I Am Jack by Susanne Gervay brought back to me in vivid emotion a trying but very revealing experience in my early middle school life. While my hometown district was one of the pioneers of the middle school model, and the teachers were young and very innovative, the school could not easily shed its reputation for being “tough.” Rather than the mannered neighborhood that my elementary school was in, Estee pulled in kids from the entire city, including what was then dismissed as the bad sections of town. I did meet up with some badasses that I never would have encountered in my neighborhood of doctors and lawyers’ kids.  All walks of life had to mesh here, an experiment in egalitarianism. Academically, I found middle school very exciting, with the changing of classes, team teaching, tactile projects, and involved teachers. Parallel to this newfound joy was “Ron Manning,” a bad boy from wherever who took an immediate interest in me. His hands-on approach  increased in intensity with each day–hair pulling, tripping, lots of slapping.

I can’t remember now what the catalyst was that turned the situation around. I do remember him slapping me until I cried, then sitting in a very sympathetic vice-principal’s office, and my parents getting involved. But it turned out I was a lucky one on the bullying spectrum, because not only did Ron Manning stop tormenting me, he became my protector. I didn’t have to worry about anyone else treating me the way he had, because he looked out for me for  years after. I don’t know what made him target me in the first place, or why he turned out to be so protective, but I was not arguing with the turn of events.

In this book, eleven-year-old Jack finds himself in a similar situation when a bad boy named George Hamel gets him on his radar. It’s not long before Jack is ostracized and labeled “butthead” and afraid to go to school. The book also shows how children are self-protective in their own way. Jack is ashamed of his fall in status, and doesn’t want to tell adults who might be able to help him.

The reader gets a glimpse into why George Hamel singles out Jack. George has basic literacy problems. Jack is rather manic in his interests which is unpopular in his social strata , and he’s a bit annoying to others with his self-satisfied joking. He’s also goofy looking. Experts tell us that a bullied kid can survive his torment with at least one understanding adult in his life. Jack has a bunch of them: his mom, his soon-to-be-stepdad, and eventually, his teacher. His situation was similar to mine in that the bullies did learn a healthy fear of the consequences of their behaviors, and were led, one way or another, to interact peaceably with their former victims.

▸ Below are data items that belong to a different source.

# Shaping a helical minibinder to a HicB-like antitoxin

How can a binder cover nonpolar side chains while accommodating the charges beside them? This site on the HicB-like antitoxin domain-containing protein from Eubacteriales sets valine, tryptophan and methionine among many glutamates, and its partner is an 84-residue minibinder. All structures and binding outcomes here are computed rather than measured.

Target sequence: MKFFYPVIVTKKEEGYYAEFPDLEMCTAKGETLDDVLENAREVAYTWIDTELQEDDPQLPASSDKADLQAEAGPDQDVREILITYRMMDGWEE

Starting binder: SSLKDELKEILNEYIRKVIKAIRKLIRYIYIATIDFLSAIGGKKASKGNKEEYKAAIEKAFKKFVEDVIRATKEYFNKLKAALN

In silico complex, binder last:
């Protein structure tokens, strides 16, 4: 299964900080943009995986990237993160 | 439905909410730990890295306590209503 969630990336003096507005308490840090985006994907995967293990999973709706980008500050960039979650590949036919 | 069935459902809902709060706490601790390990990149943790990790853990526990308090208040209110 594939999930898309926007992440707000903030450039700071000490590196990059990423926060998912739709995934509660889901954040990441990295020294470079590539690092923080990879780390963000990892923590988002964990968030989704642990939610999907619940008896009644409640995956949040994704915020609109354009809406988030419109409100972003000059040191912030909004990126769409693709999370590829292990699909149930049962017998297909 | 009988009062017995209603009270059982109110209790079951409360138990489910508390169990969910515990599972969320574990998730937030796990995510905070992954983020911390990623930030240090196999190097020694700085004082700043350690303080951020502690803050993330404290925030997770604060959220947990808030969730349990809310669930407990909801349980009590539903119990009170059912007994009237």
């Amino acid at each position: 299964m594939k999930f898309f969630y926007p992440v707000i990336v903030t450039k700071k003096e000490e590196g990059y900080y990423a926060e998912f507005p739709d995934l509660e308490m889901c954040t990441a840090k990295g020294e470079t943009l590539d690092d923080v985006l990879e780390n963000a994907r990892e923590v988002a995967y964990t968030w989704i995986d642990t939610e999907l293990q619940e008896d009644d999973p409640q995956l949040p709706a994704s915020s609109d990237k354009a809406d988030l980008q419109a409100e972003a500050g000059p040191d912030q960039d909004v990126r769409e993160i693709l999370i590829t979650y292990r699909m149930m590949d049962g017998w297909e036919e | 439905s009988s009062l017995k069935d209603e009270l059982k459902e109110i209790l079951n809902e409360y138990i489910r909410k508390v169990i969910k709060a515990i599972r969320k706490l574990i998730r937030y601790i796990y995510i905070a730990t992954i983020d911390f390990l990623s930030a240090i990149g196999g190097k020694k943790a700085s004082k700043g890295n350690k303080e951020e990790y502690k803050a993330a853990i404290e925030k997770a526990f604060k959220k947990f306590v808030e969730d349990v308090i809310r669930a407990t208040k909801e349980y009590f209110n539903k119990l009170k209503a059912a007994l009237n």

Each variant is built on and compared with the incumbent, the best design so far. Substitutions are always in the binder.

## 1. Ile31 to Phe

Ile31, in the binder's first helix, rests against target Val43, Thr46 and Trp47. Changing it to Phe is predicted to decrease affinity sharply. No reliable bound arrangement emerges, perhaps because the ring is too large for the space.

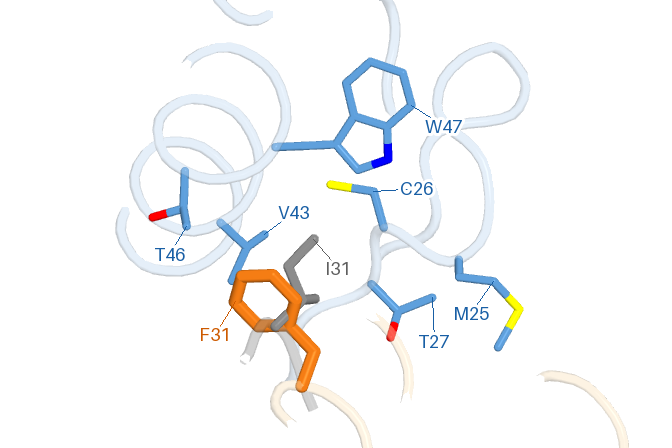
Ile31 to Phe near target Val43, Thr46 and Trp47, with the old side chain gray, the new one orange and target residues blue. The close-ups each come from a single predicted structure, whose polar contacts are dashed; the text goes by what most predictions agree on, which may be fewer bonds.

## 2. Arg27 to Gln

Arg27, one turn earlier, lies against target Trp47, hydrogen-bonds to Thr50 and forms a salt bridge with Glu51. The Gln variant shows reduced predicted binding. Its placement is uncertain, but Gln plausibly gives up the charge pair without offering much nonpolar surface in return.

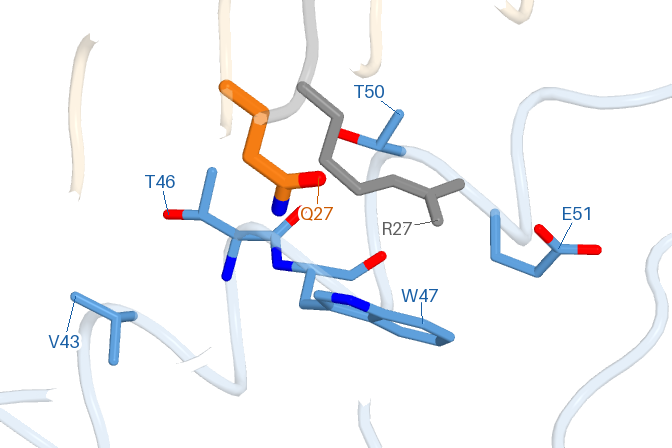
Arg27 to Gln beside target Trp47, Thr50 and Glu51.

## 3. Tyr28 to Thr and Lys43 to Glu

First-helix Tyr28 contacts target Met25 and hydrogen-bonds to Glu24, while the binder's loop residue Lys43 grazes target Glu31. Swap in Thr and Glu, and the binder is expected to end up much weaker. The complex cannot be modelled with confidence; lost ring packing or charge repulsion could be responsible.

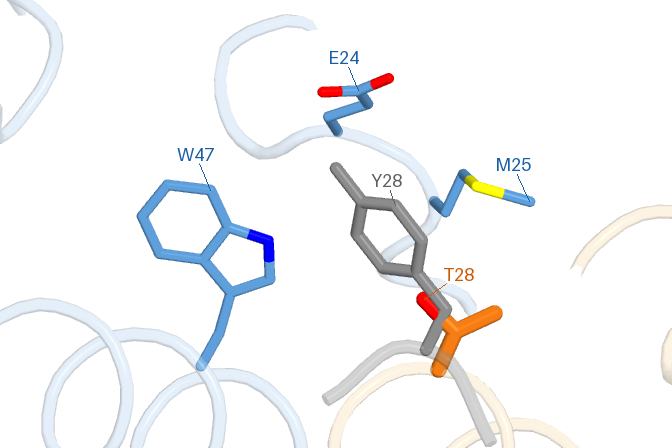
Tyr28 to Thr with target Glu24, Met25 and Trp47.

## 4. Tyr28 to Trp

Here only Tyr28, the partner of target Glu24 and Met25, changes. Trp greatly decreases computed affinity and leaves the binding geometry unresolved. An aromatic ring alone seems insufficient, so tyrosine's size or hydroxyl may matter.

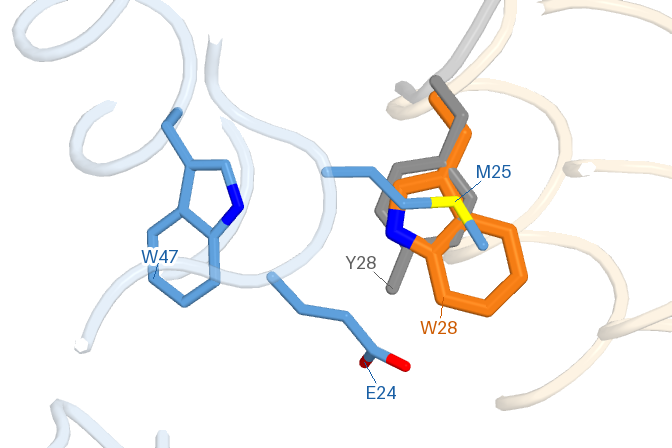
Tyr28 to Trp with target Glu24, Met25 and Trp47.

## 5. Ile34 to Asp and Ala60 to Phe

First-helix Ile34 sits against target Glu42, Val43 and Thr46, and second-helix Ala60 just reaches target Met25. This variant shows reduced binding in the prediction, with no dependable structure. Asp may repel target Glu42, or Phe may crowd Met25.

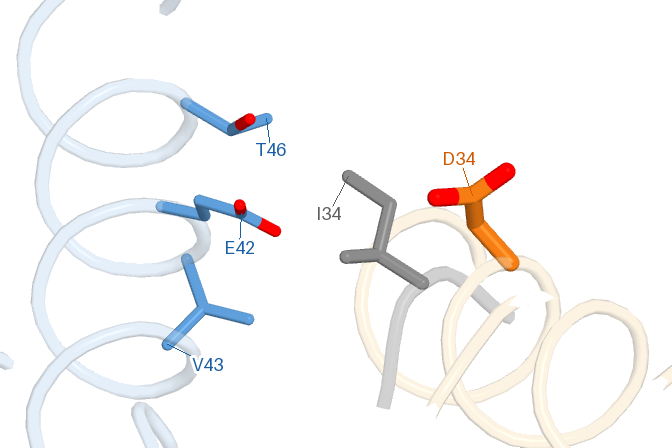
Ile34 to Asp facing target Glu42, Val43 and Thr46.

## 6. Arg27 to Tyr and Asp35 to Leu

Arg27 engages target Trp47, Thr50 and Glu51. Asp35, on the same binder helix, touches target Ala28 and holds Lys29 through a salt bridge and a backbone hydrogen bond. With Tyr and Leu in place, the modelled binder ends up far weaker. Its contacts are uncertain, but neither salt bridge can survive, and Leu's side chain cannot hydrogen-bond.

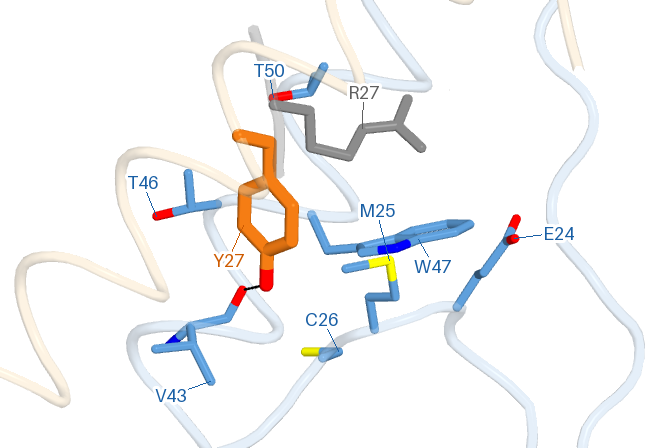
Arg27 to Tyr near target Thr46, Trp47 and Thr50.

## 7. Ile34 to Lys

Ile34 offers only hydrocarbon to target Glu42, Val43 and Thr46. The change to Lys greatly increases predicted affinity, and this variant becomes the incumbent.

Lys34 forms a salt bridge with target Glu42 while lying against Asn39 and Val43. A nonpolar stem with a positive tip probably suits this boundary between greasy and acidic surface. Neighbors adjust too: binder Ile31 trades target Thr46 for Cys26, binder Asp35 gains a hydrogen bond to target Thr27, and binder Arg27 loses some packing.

I Am Jack is illustrated by Cathy Wilcox and available from Tricycle Press. Readers in the later elementary grades are a good target audience for the novel.

2 comments for “I Am Jack

  1. May 27, 2011 at 4:22 pm

    Social Justice and Children’s Literature – What a terrific idea, exposing them to the real challenges of our day. Kudos all ’round.


  2. May 29, 2011 at 3:36 pm

    This is such an important website because these issues come up in public education so often and should not be ignored.
    I really enjoyed Peter’s blog about I am Jack. As a school principal, this is a topic that needs more and more attention.